The city of Somerville, Mass., conducted a climate change vulnerability assessment in 2016, and Craig Foley, GREEN, 2019 chair of the National Association of REALTORS®’ Sustainability Advisory Group, took part. Foley has been urging other real estate professionals to get involved on the local, state, and national levels. “Resiliency has to be part of the discussion—in terms of both resilient building strategies and resilient communities—as we start to move this ball forward,” says Foley, chief sustainability officer for LAER Realty Partners and founder of Sustainable Real Estate Consulting Services in Melrose, Mass.

It’s a conversation where lines can quickly be drawn, because even a small change in building codes can drive up costs and, thus, reduce affordability. At a gathering of the building industry in Louisville, Ky., in 2016, civil engineers proposed a modest code change to reduce the risk of roof loss in hurricanes, according to Insurance Journal. The measure was voted down, the Journal said, after homebuilders opposed it.

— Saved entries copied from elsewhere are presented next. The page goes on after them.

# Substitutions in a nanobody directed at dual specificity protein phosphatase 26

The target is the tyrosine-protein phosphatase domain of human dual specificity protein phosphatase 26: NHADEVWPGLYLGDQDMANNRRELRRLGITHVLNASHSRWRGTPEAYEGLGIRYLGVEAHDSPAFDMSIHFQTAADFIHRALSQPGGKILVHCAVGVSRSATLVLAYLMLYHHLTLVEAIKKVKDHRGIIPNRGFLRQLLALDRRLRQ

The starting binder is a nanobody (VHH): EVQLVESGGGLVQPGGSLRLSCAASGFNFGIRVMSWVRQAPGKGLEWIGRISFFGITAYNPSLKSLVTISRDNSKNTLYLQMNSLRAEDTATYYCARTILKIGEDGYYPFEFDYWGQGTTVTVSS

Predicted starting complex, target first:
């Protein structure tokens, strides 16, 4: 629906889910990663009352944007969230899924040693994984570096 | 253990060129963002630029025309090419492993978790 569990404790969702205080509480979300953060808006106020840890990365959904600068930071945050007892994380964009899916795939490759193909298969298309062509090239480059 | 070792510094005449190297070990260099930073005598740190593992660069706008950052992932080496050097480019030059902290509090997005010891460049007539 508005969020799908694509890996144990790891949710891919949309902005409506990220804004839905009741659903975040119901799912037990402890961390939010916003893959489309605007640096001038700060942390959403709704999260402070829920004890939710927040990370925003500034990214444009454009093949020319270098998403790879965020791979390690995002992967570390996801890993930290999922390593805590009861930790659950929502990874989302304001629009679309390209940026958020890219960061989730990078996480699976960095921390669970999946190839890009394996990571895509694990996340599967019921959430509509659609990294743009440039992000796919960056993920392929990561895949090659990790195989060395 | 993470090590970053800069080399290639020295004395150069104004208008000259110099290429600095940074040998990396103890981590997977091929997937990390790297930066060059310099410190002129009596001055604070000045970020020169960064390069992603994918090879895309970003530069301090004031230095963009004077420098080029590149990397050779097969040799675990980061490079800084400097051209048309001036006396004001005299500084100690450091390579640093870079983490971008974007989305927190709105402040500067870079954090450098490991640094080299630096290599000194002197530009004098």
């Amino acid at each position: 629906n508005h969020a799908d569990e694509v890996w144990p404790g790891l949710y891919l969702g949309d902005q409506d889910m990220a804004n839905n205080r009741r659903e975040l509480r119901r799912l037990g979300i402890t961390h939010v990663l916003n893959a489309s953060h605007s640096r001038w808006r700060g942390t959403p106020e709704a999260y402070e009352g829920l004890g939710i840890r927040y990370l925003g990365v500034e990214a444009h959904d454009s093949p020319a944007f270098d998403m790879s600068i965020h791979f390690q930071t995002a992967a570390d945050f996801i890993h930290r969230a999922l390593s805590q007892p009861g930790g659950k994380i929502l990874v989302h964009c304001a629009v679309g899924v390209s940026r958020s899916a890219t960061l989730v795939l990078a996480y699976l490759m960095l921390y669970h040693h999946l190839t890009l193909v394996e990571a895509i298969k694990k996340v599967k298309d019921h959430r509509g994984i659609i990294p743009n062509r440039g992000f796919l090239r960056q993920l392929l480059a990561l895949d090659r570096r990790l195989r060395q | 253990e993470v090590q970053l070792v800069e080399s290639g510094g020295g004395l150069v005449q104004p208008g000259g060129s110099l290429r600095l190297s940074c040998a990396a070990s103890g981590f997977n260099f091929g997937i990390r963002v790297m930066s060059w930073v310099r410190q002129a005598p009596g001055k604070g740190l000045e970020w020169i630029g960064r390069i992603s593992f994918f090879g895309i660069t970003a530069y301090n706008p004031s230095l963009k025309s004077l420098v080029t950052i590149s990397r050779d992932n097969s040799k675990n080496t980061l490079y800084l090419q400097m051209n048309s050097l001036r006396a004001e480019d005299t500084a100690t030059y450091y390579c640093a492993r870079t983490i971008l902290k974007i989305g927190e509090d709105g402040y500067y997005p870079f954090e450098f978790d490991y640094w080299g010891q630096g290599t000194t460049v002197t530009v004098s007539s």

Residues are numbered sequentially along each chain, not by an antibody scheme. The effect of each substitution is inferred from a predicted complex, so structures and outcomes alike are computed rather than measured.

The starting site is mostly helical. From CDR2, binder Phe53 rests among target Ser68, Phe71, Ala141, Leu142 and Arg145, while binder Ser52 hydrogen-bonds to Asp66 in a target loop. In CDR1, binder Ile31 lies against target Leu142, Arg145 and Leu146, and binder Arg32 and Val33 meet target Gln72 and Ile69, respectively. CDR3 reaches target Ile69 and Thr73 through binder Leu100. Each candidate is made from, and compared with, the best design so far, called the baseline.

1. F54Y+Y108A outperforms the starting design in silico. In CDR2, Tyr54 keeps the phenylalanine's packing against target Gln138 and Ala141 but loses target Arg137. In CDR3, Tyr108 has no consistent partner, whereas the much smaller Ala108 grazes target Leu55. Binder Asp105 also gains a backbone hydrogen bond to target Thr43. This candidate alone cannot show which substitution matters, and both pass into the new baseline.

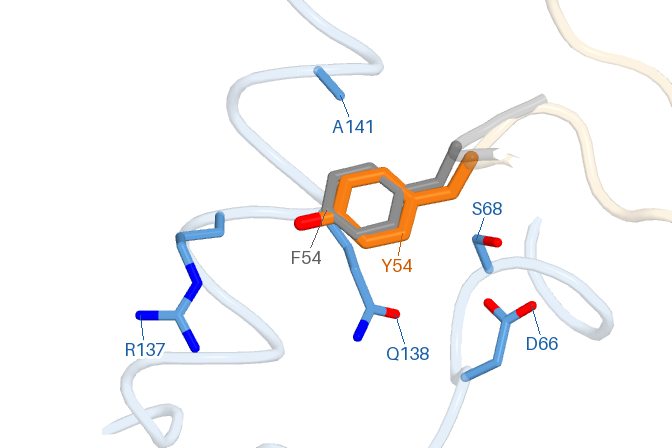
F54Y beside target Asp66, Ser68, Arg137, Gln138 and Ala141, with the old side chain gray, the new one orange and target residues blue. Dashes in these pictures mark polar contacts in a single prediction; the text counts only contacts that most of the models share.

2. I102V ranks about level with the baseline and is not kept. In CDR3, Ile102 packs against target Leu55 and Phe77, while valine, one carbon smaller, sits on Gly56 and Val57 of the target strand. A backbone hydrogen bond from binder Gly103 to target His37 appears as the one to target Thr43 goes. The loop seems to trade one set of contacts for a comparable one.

The answer, Mazzacurati says, is to create financial incentives, much like energy efficiency programs have done. “If you want your community and market to still be there and thriving in 10, 15, 20 years, it’s smart to talk about it now,” she says.

A Case for Riskier Investments

In cities like New Orleans, future-proofing is something of a pastime. The city is 14 years out from Hurricane Katrina, and many homeowners have rebuilt and fortified their properties with home elevations, storm shutters, stormproof windows, and subsurface draining systems. Federal guidelines require that newly constructed homes and buildings are constructed above the base flood elevation line.

Flood risk hasn’t scared away investors, says Liz Wood, SRS, broker-owner of Liz Wood Realty in New Orleans. Interest has been high since Katrina, and Wood doesn’t see that changing anytime soon. “People move here for the culture almost 100%,” she says.

Wood says several of her clients have seen substantial returns on their investments. That’s especially true right now in the Gentilly neighborhood, which took on eight feet of flooding in some areas during Katrina. For a home just minutes from the trendy French Quarter, Gentilly investors will find prices 30% to 40% below market rate. “Investmentwise, it’s hard to find a house this cheap in a major city,” Wood says.

New Orleans buyers aren’t alone. Of the investors interviewed in the ULI/Heitman study, none had decided to stop investing in certain cities prone to climate risk. However, many were taking a more granular approach to understanding risks. “Some investors were looking to diversify within markets, and others were looking at how to protect and mitigate at the property level,” Burgess says.

One of the key findings from the study, Burgess says, is that in the next five to 10 years, the industry will become more advanced in pricing climate risks and understanding how to address them. Conversations about the need for climate risk disclosures are already underway in some markets.

“There’s increasing awareness of these issues among investors. And over time, we’d assume this awareness will reach all the way to tenants, future owners, and future occupants,” Burgess says.